MOYEN ANNEXE au présent arrêt :
Moyen produit par la SCP Tiffreau et Corlay, avocat aux Conseils, pour la société Stanford
La S.C.I. STANFORD reproche au premier président de la Cour d'appel d'AMIENS, statuant comme juge des référés, d'AVOIR ainsi prononcé : «Arrêtons l'exécution provisoire dont est assorti le jugement rendu le 13 octobre 2009 par le Tribunal de grande instance d'Abbeville (…) »,
AUX MOTIFS QUE « l'exécution immédiate du jugement entrepris entraînera effectivement des conséquences manifestement excessives au sens de l'article 524 du Code de procédure civile ; en effet, qu'en raison de l'importance matérielle des travaux ordonnés, s'agissant de bassins d'une grande superficie et surtout en raison des conditions climatiques très difficiles de l'hiver 2009/2010, il apparaît que le délai de 3 mois s'avérait impossible à respecter (…) »,
ALORS QUE 1°), en arrêtant l'exécution provisoire du jugement ayant condamné sous astreinte les débiteurs à remettre les lieux en l'état sous un délai déterminé, le premier président, dont la décision a influé sur le cours de l'astreinte ordonnée au profit du créancier, modifiant ainsi l'étendue des droits et obligations des parties tels que fixés par le dispositif du jugement assorti de l'exécution provisoire, a excédé les pouvoirs qu'il tenait de l'article 524 du Code de procédure civile.
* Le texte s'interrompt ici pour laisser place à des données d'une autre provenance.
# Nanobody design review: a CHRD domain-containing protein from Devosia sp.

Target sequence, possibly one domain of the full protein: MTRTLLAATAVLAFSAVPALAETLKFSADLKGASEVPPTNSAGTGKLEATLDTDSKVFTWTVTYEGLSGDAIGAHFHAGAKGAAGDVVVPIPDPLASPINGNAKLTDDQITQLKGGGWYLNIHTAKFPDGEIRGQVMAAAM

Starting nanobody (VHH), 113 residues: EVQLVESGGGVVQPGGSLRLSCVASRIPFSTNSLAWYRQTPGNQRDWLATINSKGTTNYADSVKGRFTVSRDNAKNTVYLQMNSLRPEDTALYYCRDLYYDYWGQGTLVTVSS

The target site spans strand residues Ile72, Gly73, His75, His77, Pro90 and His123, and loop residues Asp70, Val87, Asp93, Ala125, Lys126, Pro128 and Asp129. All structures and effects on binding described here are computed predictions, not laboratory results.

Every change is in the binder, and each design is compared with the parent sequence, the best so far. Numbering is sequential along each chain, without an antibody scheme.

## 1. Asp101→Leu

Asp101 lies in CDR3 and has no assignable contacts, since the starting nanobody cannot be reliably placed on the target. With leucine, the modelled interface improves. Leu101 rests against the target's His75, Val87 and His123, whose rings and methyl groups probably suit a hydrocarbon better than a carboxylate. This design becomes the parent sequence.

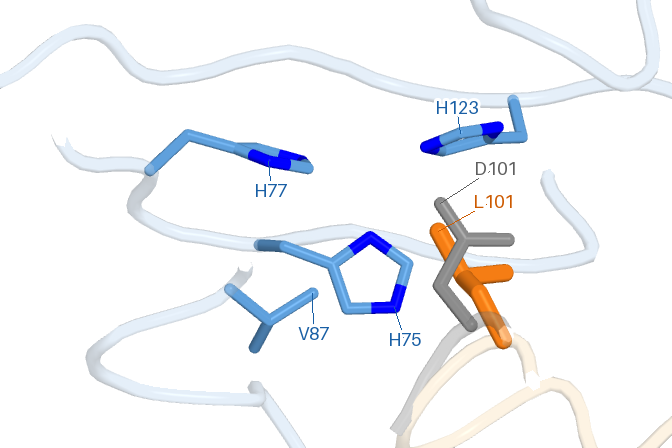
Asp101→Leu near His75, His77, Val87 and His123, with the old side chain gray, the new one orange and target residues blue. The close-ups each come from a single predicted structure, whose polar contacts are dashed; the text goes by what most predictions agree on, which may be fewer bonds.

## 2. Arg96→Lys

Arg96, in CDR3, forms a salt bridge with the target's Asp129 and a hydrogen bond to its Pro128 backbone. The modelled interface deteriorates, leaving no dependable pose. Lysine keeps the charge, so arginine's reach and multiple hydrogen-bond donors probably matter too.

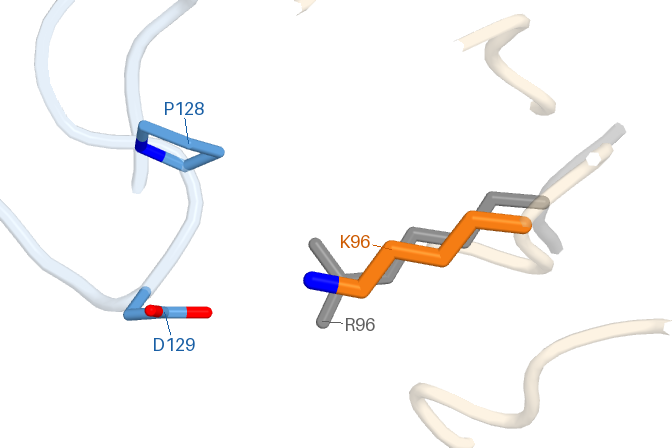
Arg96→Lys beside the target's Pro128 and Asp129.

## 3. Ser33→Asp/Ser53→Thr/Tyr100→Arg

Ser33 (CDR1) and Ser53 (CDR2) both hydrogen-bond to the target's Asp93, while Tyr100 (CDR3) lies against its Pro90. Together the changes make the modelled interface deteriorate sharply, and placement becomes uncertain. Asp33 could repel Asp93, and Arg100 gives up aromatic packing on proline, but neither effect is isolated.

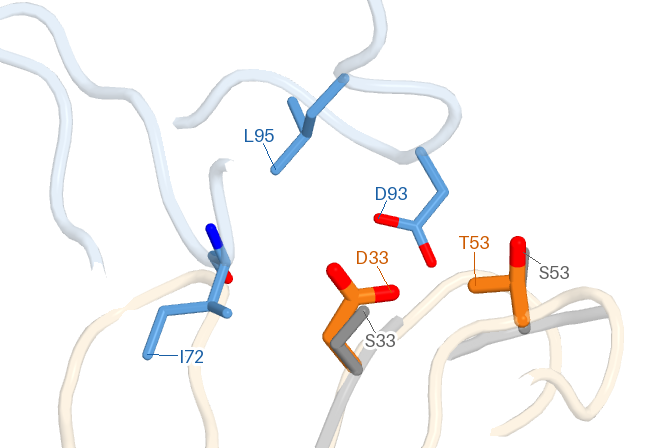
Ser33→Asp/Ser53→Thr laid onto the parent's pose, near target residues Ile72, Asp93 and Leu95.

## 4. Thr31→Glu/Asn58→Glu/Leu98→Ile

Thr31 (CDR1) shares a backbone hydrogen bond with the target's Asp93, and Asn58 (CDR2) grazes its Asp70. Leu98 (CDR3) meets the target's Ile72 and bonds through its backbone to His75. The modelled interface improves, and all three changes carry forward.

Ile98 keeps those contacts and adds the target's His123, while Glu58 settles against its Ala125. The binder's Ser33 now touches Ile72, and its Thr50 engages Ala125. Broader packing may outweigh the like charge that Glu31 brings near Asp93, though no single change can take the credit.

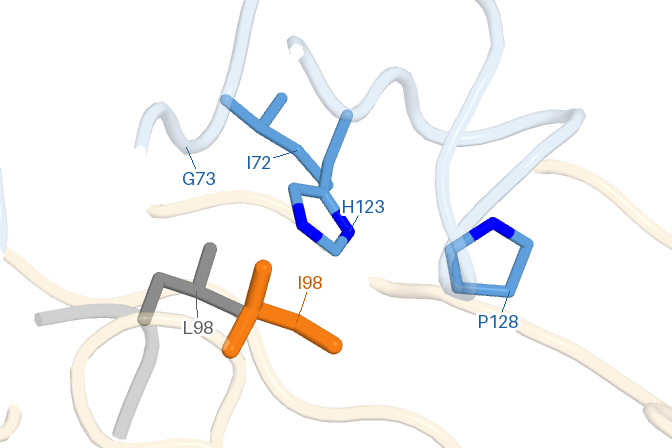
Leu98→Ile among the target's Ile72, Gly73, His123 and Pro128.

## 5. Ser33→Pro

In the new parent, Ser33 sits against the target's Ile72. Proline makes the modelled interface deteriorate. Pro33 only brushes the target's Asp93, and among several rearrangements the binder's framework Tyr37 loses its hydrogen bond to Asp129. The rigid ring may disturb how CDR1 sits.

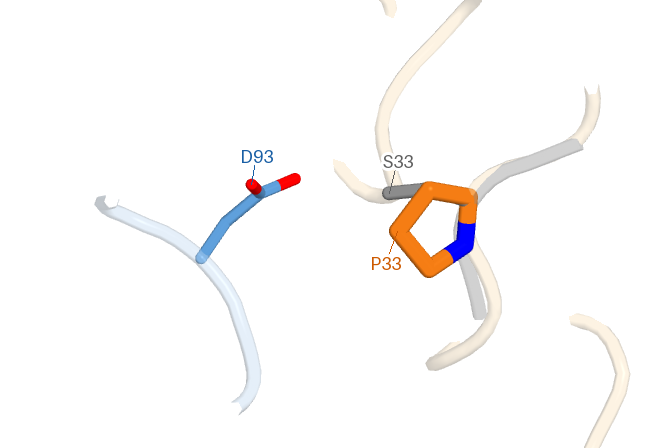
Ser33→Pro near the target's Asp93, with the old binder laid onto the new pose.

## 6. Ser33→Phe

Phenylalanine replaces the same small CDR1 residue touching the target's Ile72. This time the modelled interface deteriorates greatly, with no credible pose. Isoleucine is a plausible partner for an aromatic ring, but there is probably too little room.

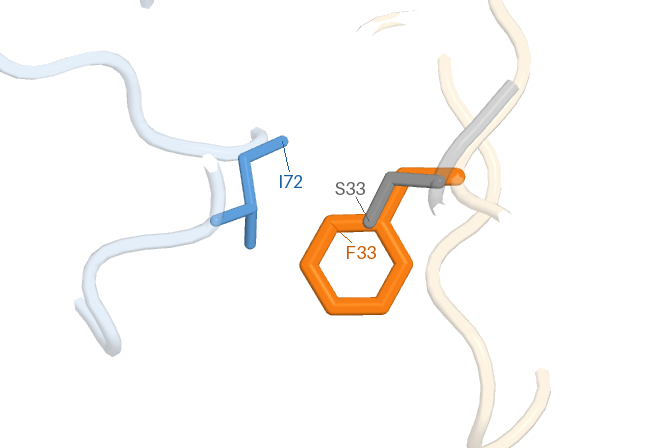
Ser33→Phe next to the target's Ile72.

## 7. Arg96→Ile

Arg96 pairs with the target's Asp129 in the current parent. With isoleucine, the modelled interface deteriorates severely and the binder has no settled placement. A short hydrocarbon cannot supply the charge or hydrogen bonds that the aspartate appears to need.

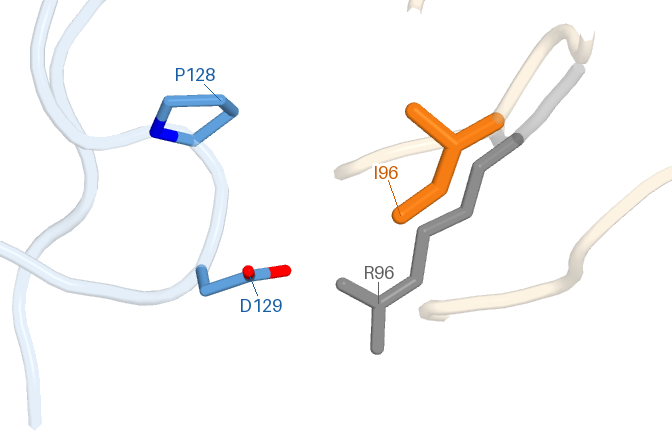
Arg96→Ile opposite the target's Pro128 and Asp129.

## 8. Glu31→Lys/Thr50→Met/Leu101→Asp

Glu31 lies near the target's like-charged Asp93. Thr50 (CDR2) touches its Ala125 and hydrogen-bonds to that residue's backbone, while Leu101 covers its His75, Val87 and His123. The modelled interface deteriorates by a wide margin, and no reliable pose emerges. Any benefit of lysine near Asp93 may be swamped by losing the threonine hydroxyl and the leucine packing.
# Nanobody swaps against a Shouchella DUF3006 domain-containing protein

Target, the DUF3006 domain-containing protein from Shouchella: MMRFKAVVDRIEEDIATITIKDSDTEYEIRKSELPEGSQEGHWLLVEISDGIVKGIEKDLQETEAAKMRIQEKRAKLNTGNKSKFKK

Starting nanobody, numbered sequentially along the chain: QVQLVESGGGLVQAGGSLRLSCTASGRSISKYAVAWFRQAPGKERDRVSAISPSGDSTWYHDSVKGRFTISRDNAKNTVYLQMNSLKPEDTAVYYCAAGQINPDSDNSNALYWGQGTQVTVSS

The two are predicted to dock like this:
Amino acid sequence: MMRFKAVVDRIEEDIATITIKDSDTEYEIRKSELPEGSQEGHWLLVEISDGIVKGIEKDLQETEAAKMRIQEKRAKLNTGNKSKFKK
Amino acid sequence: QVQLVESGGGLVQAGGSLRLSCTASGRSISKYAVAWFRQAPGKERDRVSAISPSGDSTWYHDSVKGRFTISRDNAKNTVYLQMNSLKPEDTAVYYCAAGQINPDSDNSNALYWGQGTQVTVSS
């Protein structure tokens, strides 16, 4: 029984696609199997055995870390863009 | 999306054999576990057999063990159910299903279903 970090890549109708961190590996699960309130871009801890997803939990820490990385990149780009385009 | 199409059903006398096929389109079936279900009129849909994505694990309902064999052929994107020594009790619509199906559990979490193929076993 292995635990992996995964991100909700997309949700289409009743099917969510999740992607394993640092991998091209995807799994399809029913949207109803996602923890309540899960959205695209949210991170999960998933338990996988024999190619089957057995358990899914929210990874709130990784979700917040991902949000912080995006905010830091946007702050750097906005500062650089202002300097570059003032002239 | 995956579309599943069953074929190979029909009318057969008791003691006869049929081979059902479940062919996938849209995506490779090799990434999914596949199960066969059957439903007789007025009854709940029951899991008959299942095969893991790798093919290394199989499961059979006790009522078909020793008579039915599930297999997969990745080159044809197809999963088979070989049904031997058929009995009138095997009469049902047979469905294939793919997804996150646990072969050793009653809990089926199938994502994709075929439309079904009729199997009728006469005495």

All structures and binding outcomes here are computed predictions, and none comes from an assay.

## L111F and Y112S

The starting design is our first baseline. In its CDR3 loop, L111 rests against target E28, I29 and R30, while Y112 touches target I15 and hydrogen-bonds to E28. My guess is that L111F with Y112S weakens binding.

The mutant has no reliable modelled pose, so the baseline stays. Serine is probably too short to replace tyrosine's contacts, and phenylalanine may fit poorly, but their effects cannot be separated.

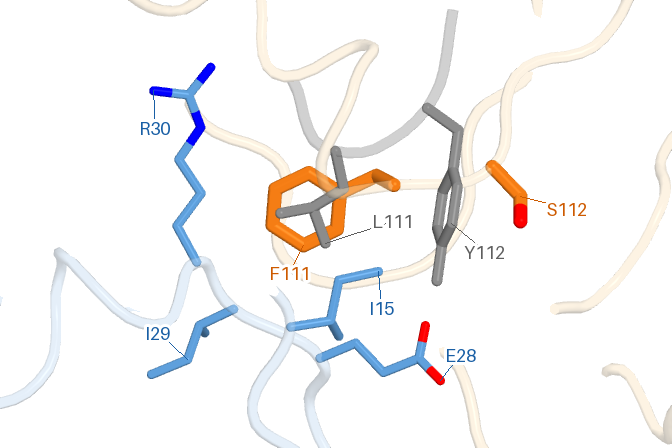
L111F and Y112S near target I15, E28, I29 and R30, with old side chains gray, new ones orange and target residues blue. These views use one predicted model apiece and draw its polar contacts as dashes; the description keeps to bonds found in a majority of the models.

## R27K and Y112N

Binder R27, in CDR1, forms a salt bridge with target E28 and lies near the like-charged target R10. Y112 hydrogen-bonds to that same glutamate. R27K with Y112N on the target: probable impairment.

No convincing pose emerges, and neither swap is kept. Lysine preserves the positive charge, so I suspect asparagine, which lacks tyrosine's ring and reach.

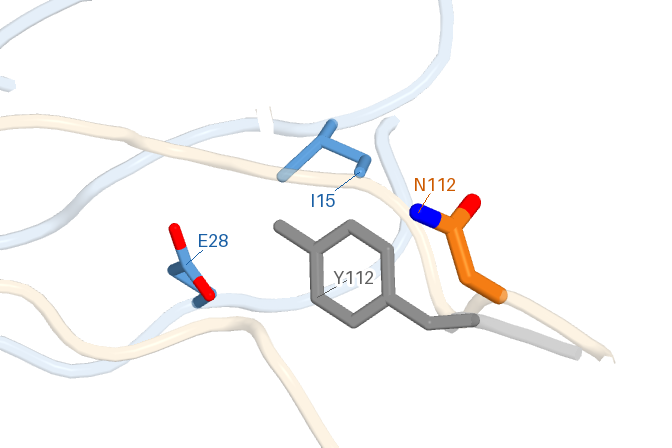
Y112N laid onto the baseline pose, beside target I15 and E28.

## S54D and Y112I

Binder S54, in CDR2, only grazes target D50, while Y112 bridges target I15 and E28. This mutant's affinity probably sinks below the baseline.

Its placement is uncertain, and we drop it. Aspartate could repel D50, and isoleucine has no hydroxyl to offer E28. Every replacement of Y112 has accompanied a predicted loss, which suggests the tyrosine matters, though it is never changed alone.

ALORS QUE 2°), au surplus, lorsque l'exécution provisoire a été ordonnée, elle peut être arrêtée, en cas d'appel, par le premier président statuant en référé, si elle risque d'entraîner des conséquences manifestement excessives ; qu'en l'espèce, en se déterminant par des motifs inopérants au regard de ce qui précède, le premier président n'a pas donné de base légale à sa décision au regard de l'article 524 du Code de procédure civile.
ALORS QUE 3°), en outre, à supposer par hypothèse qu'il ait entendu statuer au regard du coût de travaux, compte tenu de leur importance et de la période de leur exécution, le premier président a violé l'article 524 du Code de procédure civile en se déterminant par des considérations d'où il ne résulte pas que l'exécution provisoire risquait d'entraîner pour les codébiteurs in solidum des conséquences manifestement excessives eu égard à leur faculté respective de paiement.
ALORS QUE 4°), en tout état de cause, dans ses conclusions (p. 16), la S.C.I. STANFORD faisait valoir que « M. X... et la SC MATH IMMO ne communiquent aucune pièce sur leur situation financière et la réalité de leur situation patrimoniale », ajoutant (p. 17) «sans donner aucune explication ou preuve portant sur leurs facultés de paiement » ; qu'en omettant de répondre à ce moyen pertinent de nature à influer sur la solution du litige, en ce qu'il tendait à écarter (p. 17) le prétendu « caractère manifestement excessif » allégué par les débiteurs de l'obligation d'exécuter sous astreinte, le premier président a violé l'article 455 du Code de procédure civile.